In 1986–1987 BKS led a mass movement in Gujarat, culminating in a violent gherao of the Gujarat Legislative Assembly in March 1987. The campaign began in October 1986, following two years of drought in the state. On 1 January 1987 a mass rally of 400,000 people was held in Vijaypur. The movement culminated in the gherao of the Legislative Assembly, at which police fire killed four demonstrators at the 19 March 1987 gherao, and one police officer was killed by the demonstrators. The BKS leadership was arrested and the organisation declared an indefinite state-wide bandh following the clashes. The 1986–1987 Gujarat movement was marked by a competition between BKS (based mainly in northern Gujarat, with some influence in central Gujarat) and the Khedut Samaj and Kisan Sanghatana (based in south Gujarat). Whilst the movement had a larger charter of demands, its key demand was the lowering of electricity prices for farmers. BJP supported the BKS agitation, as means of countering the influence of Sharad Joshi in the state.

=== Later history ===
With its base among wealthier farmers, BKS supported the privatisation of inputs and increased mechanisation of agriculture in the 1990s. In Gujarat BKS became primarily dominated by cotton farmers, an export-oriented cash crop.

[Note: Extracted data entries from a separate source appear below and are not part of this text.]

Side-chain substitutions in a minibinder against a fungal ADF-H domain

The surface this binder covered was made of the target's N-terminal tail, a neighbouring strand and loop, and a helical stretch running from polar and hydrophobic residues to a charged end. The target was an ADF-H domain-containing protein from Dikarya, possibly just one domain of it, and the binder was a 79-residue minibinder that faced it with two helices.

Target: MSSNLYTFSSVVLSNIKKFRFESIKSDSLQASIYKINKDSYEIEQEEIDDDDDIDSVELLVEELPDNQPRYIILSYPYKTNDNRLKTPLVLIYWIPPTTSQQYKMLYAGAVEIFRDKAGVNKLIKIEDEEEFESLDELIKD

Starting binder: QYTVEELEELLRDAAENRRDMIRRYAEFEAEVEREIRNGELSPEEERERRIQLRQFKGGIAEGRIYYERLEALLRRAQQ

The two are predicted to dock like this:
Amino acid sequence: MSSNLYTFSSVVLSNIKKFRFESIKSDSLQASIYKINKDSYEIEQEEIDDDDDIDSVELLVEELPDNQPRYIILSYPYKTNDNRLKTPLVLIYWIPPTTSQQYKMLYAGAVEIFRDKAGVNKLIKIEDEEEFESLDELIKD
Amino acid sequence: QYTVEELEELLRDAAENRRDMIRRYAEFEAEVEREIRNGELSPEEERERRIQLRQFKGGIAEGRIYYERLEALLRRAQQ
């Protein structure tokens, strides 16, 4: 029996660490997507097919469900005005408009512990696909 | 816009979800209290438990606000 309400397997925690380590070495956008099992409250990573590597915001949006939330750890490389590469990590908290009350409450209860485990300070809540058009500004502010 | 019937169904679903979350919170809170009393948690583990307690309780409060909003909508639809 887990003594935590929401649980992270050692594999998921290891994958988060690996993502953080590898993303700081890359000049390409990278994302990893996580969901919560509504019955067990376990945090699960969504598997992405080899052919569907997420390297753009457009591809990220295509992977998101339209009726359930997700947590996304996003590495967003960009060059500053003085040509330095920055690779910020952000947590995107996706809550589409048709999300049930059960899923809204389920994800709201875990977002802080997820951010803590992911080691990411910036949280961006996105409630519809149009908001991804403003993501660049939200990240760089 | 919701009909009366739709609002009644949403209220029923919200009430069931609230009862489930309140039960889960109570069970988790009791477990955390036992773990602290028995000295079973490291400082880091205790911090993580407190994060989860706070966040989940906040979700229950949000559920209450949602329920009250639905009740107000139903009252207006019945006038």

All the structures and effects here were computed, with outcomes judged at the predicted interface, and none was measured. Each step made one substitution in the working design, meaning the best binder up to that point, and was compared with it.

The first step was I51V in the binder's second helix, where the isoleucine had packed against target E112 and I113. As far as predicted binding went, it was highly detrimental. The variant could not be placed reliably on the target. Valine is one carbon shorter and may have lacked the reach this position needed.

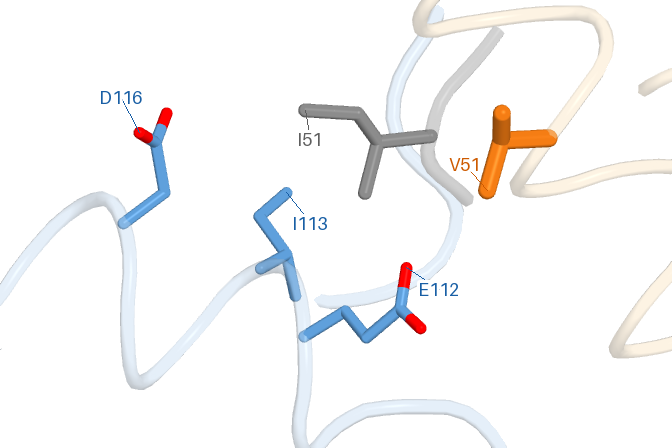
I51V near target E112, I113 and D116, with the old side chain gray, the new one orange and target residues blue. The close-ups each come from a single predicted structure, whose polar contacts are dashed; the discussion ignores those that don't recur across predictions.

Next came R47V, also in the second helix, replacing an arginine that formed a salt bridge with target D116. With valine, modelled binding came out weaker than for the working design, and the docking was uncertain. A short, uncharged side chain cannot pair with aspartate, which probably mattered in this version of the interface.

BKS held its sixth national conference in Hastinapur in 1999, addressed by RSS sarsanghchalak Rajendra Singh. At the time, Kunvarji Bhai Jadhav, was the BKS president. Anand Prakash Singhal, elder brother of VHP head Ashok Singhal and a US-educated agriculturist, played a significant role in the BKS. He was instrumental in India obtaining the patent for cow urine.

==Political line==
BKS describes itself as an apolitical organisation, and its by-laws indicate that the BKS banner is ochre colour (rather than the nearly identical saffron colour of the RSS banner). The organisation describes itself as an organisation 'by farmers, for farmers', promoting agricultural self-reliance. Organisers of BKS are generally RSS members or sympathisers, its leader is largely pro-Bharatiya Janata Party. The motto of the organisation, in Sanskrit, is 'Krishi Mit Krishaswa' ('Do farming yourself'), taken from the Rigveda. The organisation opposes Genetic engineering crops in oilseed production.

Whilst politically close to BJP, its relations with the party hasn't always been uncomplicated. When Narendra Modi, as Chief Minister of Gujarat, increased electricity prices in 2003 the BKS launched a protest movement against the BJP government, with a 50,000 strong protest in Gandhinagar. The BJP responded by evicting the BKS from its state headquarters at the Members of Legislative Assembly quarters. The RSS intervened, trying to reconcile BKS and BJP in the state. But in Gujarat BKS refused to support BJP in the 2004 Indian general election. In 2007, the BKS showed resentment with the ruling Bharatiya Janata Party (BJP) government in Gujarat. Dissatisfied with the prevailing cotton prices, it led to farmers' agitation in Saurashtra.

In September 2020, the BKS also protested against the agriculture bills passed by the Parliament and asked for modifications to the bill.